This meeting sparked an 11-year relationship that was passionate in every respect except the physical. Not that Ramsey intended their affair to be platonic. For a seductive souper sur l'herbe at her Earl's Court flat, the, 70-year-old "transformed herself into a young woman, hair newly coiffed, silk housecoat fluttering about her. Underneath was very little indeed."

Despite being entranced by her "beauty, fire, passion, sex, brilliance, elegance, charm...", Callow had just fallen head over heels for an Egyptian film-maker called Aziz. When Aziz reciprocated only partially, Ramsey did what she could to help: "If you knew how I wish I were a slim, dark young man you fancied!" Her generosity was not limited to affairs of the heart. "Would you like me to give you a flat?" she inquired. When Callow demurred, she exploded: "Don't be so bourgeois, dear." Later, the mood of the book darkens. The brilliant but unstable Aziz kills himself. Even Ramsey cannot maintain her glorious persona. Calling at her flat by accident, Callow finds her "unimaginably old".

Non-theatrical readers may find an excess of detail about obscure productions in the early Eighties, but this defect is more than outweighed by Callow's vivid account of his profound and complex friendship with Ramsey. She emerges as batty but also an irresistible force of nature, unshakably honest and surprisingly wise. CH

A J Ayer: a life by Ben Rogers (Vintage, £8.99,402pp) A sparkling evaluation of Ayer's life and thought by the Independent's former restaurant critic which is far more readable than his subject's turgid prose. Rogers clarifies Ayer's opacities, but his explanation that "common sense leads to the development of scientific theories which in turn account for common sense" is misconceived. Much modern science is the reverse of common sense. But his rehabilitation of this philosophical celeb manages to rebutt Sartre's view: "Ayer est un con."

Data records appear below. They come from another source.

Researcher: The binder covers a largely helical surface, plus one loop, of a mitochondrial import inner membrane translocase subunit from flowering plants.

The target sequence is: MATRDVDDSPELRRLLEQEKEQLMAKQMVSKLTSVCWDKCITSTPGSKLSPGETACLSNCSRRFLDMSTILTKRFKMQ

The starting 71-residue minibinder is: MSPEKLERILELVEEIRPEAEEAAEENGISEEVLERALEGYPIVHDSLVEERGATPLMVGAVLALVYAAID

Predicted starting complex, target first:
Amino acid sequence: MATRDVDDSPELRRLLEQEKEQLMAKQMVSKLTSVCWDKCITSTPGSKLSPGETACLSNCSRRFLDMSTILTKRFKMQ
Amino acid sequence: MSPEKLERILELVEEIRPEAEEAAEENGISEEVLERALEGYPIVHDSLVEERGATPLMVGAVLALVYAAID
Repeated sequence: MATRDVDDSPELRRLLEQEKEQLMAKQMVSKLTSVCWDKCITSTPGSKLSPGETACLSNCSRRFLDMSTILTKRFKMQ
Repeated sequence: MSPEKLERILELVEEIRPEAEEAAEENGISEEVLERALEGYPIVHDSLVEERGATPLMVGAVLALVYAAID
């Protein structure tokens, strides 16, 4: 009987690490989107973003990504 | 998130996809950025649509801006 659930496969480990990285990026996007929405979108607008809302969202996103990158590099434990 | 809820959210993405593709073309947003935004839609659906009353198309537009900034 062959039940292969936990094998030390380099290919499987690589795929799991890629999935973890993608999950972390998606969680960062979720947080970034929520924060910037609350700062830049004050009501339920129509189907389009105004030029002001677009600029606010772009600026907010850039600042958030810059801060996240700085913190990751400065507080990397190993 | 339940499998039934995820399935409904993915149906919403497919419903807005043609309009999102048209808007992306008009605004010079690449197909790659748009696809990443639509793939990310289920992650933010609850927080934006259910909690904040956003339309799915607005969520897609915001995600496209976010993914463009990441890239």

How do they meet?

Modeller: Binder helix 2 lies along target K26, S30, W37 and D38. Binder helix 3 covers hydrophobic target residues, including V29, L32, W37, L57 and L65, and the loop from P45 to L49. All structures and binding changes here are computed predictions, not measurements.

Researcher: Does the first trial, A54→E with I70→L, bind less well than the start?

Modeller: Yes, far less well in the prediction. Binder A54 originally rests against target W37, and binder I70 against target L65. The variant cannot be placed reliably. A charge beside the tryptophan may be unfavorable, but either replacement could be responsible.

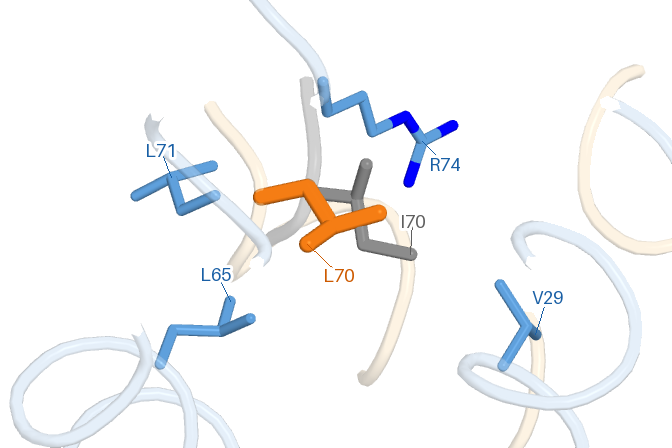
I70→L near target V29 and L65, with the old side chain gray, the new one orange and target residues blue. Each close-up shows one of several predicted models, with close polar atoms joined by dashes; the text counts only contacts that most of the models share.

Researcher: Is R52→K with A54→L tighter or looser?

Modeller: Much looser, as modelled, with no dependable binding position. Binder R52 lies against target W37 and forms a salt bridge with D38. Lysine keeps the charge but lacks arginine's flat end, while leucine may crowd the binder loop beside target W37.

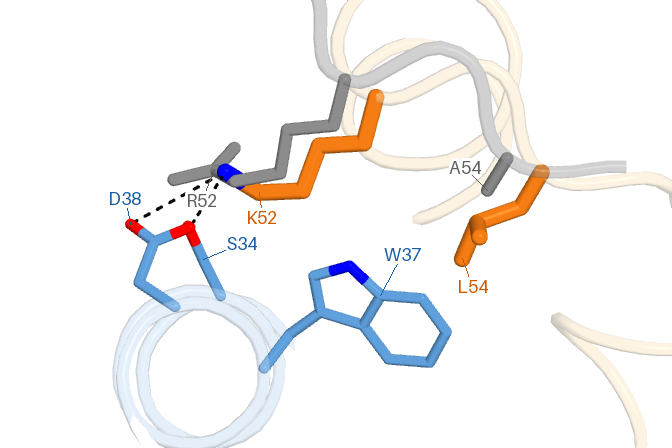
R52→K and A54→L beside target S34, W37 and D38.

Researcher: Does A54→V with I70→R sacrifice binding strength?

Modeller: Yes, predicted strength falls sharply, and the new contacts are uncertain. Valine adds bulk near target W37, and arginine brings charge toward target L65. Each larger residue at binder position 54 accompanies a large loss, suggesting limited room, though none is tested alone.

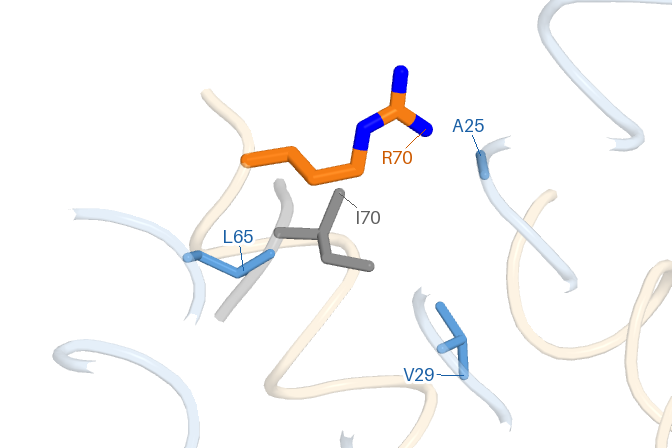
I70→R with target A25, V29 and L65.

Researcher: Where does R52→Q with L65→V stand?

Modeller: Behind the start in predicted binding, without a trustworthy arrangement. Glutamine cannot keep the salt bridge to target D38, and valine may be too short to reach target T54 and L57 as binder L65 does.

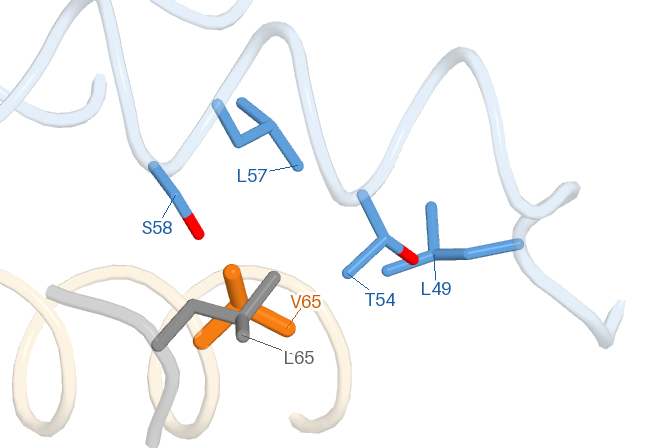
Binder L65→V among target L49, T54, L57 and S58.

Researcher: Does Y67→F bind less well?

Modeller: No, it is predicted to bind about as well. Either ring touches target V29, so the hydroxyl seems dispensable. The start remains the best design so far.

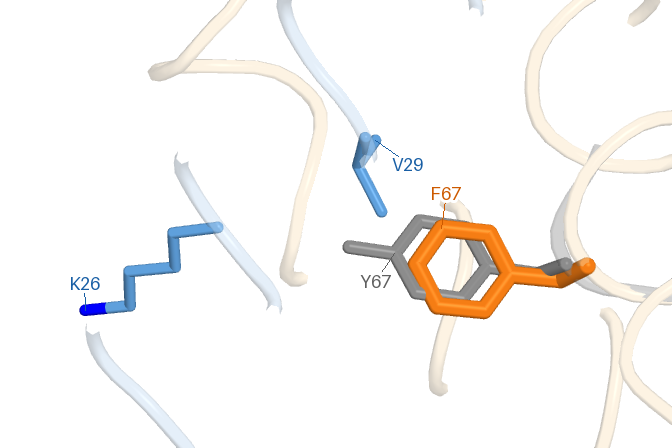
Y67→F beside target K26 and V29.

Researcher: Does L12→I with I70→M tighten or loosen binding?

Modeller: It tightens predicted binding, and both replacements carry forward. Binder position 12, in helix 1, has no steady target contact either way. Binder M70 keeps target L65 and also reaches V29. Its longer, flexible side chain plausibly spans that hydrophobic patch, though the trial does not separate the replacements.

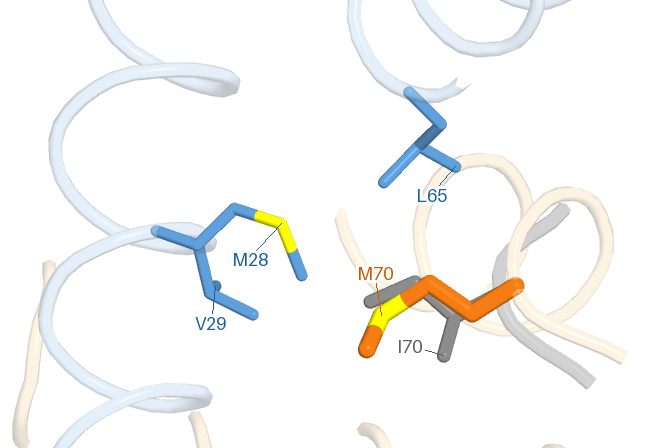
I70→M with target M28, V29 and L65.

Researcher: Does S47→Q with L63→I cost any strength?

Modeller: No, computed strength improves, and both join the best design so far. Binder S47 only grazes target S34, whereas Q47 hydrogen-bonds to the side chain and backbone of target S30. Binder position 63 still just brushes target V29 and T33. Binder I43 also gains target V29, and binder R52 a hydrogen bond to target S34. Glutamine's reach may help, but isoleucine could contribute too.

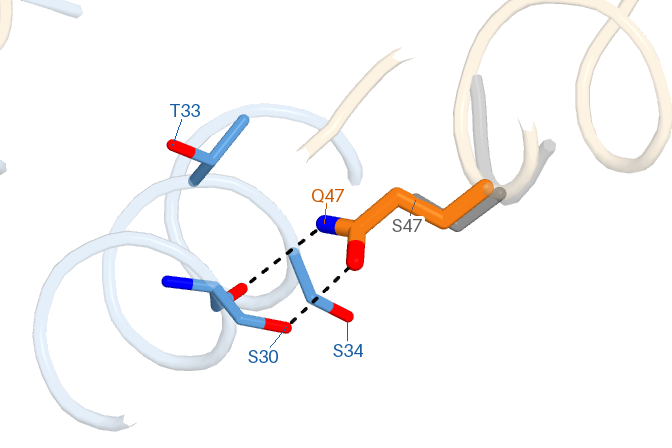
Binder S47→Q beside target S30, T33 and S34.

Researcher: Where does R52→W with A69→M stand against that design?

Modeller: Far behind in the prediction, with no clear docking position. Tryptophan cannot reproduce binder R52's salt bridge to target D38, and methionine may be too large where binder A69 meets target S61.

The Mighty Walzer by Howard Jacobson (Vintage, £6.99, 388pp) As a boy, Joel Walzer senior stunned the judges of the 1933 World Yo-Yo championships, when he unveiled a yo-yo the size of a bicycle wheel. A generation later his son, Oliver, does something similar with a ping-pong bat. Jacobson's gleeful portrait of Jewish boyhood in Manchester shows how Oliver comes to terms with the demands of puberty and sporting genius, and the exquisite attentions of his mother, grandmother and assorted aunties. A master of confessional humour, Jacobson has written his best novel yet.

East of the Mountains by David Guterson (Bloomsbury, £6.99, 277pp) Like his 1994 bestseller Snow Falling on Cedars, Guterson's latest novel is set in Washington State. Ben Givens is a retired heart surgeon who learns he has cancer. Deciding to top himself - better a lonely canyon than a hospital bed - he embarks on a journey that proves as life-affirming as a Hollywood movie. Rooted in the author's love of his native landscape, this seductive read recalls Ben's childhood, first love and war service in Italy, though the lyricism is tempered by some grim thoughts on haemorrhoids and death-bed rattles.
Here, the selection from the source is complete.